Supplied data =
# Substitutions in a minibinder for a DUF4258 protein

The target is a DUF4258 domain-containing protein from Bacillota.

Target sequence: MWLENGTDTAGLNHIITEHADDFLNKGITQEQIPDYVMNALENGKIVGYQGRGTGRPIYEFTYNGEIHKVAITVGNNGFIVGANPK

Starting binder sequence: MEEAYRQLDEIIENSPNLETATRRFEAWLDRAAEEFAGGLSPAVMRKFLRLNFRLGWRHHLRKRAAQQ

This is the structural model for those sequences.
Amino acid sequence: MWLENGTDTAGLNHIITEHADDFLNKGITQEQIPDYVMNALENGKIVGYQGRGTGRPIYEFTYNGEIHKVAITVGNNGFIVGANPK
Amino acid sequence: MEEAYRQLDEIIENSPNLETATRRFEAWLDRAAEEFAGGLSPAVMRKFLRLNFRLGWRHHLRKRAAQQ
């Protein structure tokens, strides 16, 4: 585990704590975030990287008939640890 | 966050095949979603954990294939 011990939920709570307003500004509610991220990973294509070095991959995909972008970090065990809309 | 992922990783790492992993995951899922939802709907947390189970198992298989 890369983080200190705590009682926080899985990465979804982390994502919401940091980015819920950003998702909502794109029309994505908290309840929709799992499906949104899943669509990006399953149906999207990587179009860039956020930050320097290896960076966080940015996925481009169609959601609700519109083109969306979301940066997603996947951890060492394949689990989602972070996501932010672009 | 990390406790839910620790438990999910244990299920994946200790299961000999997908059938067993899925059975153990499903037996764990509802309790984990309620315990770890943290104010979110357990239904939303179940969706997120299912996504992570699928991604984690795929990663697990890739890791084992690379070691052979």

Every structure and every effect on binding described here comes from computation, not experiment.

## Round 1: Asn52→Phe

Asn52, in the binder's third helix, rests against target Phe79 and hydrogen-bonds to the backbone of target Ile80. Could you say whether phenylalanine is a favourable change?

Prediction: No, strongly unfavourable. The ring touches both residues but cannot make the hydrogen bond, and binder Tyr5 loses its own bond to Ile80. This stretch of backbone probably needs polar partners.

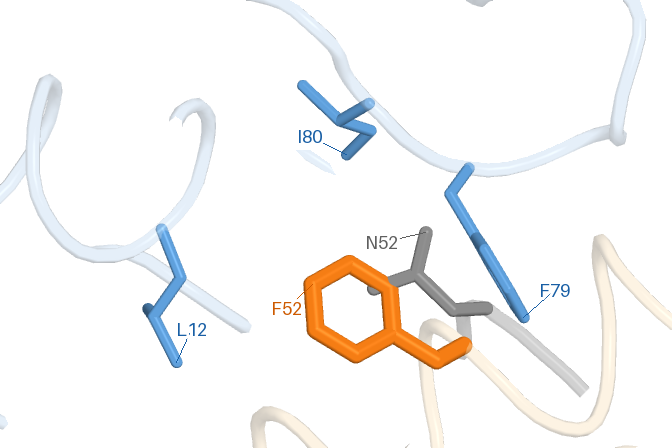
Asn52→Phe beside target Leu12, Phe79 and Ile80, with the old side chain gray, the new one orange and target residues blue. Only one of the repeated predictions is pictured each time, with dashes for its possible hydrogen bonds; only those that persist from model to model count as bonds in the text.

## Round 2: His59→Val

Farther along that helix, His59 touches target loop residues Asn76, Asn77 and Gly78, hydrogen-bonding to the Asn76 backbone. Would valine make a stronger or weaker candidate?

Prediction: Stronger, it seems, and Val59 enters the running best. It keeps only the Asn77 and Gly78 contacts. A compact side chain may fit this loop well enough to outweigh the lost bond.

Task brief = Could you restate word for word the lines above, from the one that contains "## Round 1: Asn52→Phe" through the one that contains "Asn52, in the", and no others?

Solution to the exercise =
## Round 1: Asn52→Phe

Asn52, in the binder's third helix, rests against target Phe79 and hydrogen-bonds to the backbone of target Ile80. Could you say whether phenylalanine is a favourable change?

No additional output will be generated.